It started on Monday. “Poverty is returning to Europe,” said Jan Zijderveld, head of Unilever’s European operations, in an interview. The British–Dutch consumer products company, third largest in the world, was adjusting its commercial strategy to this new reality, he said, by redeploying to Europe what worked in poor countries of the developing world. Now the stars of the industry are affirming it. “The logic of pauperization,” L’Oréal CEO Jean-Paul Agon called it on Wednesday.
“If Spaniards are down to spending on average €17 per shopping trip, I can’t sell him detergent for half of his budget,” Zijderveld explained. “In Indonesia we sell individual packages of shampoo for 2 to 3 cents and still earn a fair amount.”

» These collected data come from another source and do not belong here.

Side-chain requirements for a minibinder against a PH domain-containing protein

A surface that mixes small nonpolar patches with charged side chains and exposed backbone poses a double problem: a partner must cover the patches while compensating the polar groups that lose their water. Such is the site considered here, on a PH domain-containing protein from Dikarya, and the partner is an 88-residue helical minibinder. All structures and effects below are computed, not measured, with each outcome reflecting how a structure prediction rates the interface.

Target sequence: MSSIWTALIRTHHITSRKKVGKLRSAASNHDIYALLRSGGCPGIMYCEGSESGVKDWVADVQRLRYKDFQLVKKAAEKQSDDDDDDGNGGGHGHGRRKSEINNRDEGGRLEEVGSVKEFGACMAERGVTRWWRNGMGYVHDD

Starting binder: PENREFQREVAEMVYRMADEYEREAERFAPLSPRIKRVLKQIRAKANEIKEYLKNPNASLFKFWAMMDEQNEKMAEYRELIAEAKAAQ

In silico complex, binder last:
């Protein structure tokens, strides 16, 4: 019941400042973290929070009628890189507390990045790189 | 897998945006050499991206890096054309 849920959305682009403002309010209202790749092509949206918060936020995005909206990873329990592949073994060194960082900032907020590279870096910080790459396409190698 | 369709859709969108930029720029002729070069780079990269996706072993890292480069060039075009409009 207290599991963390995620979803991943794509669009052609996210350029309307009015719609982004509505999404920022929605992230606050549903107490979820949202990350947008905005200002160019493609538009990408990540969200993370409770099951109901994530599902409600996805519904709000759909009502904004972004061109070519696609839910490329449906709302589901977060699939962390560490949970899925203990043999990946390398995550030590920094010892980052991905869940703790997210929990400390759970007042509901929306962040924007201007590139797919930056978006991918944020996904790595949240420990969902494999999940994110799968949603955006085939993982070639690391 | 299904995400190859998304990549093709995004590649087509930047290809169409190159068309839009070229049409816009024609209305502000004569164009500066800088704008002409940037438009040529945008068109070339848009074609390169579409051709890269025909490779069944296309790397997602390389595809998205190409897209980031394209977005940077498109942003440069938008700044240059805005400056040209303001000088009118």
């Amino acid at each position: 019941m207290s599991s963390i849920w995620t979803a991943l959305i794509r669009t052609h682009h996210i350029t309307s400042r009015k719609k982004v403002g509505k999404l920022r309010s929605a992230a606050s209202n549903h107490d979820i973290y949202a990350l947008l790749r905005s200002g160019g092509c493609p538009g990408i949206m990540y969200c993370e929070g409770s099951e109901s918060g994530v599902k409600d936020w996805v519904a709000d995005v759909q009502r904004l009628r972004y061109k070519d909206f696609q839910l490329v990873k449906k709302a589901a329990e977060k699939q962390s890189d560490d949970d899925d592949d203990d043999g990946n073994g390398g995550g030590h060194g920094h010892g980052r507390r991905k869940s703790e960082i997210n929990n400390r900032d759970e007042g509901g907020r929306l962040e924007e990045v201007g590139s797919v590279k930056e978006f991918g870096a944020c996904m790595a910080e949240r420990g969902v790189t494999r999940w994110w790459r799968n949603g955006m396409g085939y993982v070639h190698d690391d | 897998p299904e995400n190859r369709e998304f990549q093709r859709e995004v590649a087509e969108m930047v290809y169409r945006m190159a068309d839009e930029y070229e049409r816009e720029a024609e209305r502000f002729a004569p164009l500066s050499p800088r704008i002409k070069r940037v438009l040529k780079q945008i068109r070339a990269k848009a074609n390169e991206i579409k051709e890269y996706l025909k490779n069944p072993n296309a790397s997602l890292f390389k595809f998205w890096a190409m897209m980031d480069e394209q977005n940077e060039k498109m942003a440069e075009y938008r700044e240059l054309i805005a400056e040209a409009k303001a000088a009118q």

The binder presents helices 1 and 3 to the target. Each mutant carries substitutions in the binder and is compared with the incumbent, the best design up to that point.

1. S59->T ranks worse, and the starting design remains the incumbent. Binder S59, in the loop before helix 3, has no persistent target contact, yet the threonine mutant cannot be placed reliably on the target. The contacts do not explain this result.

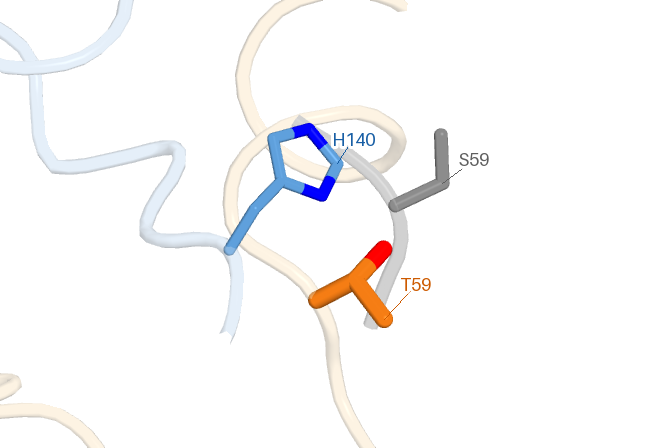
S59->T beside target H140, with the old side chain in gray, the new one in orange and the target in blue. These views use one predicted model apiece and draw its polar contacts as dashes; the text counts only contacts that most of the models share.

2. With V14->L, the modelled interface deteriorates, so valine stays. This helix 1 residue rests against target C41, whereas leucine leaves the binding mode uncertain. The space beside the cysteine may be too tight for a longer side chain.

That this strategy was widespread in Asia I found out in Vietnam in 1996. I cut my finger at a table at a café in Hué as we were getting up. So, walking down the dirt street, I licked my finger to keep the blood from dripping on my clothes. The girl I was with, shocked by my barbaric behavior, took me to a street stall and bought me one singled Band-Aid, which cost as close to nothing as you could get. [My overland solo adventure from the Mekong Delta across Asia and Europe is the topic of a forthcoming book. The first in the series, Big Like: Cascade into an Odyssey—a “funny as hell non-fiction book about wanderlust and traveling abroad,” a reader tweeted—is available on Amazon.]
By looking at Europe, particularly Southern Europe, as a market with the characteristics of developing countries, Unilever has transitioned from seeing the debt crisis as a temporary event to seeing it as a trend to which it had to adjust its strategies. So now in Spain, it sells its “Surf” detergent in packages that are good for five loads. In Greece, it sells mashed potatoes and mayonnaise in small packages. And in Great Britain (!), it’s implementing the same strategy. Because people are running out of money. And it’s been successful. Since they started this in 2011, sales have stopped falling; and in the first half of the year, they edged up 1.1%. But higher input prices have exerted pressures on margins and profits.
“I agree, there is a movement of very sharp pauperization in Southern Europe,” Michel-Edouard Leclerc said on Wednesday—they’re now all coming out. He’s the CEO of E.Leclerc, the number one retailer in France with a market share of 18% and 556 semi-independent hypermarkets, supermarkets, and specialty stores. It also has numerous stores in Italy, Spain, Portugal, and other countries. And the company is adjusting to the new reality. In Italy, for example, where the stores used to sell yoghurt only in multipacks, they’ve started to sell them as single items.
Jean-Paul Agon, CEO of L’Oréal, the world’s largest cosmetics and beauty products company, countered with a mixed message. No, the company wouldn’t adjust its products around the growing poverty in Europe, he said. The race to the lowest price was “not our strategy.” Unlike the others, his company wouldn’t follow “the logic of pauperization and commoditization of products.” Rather he wanted to build on “innovation and added value,” which would allow the company to raise prices over time, “but reasonably.”
Which makes sense in light of L’Oréal’s earnings announcement Wednesday morning, a debacle which caused its stock to plummet 4.4%, the second worst performer of the CAC40—due to disappointing margins! Instead of smaller packages, it had tried heavy discounting, Agon admitted, “to adjust our strategy to the environment”—namely the pauperization of Europe. Even L’Oréal.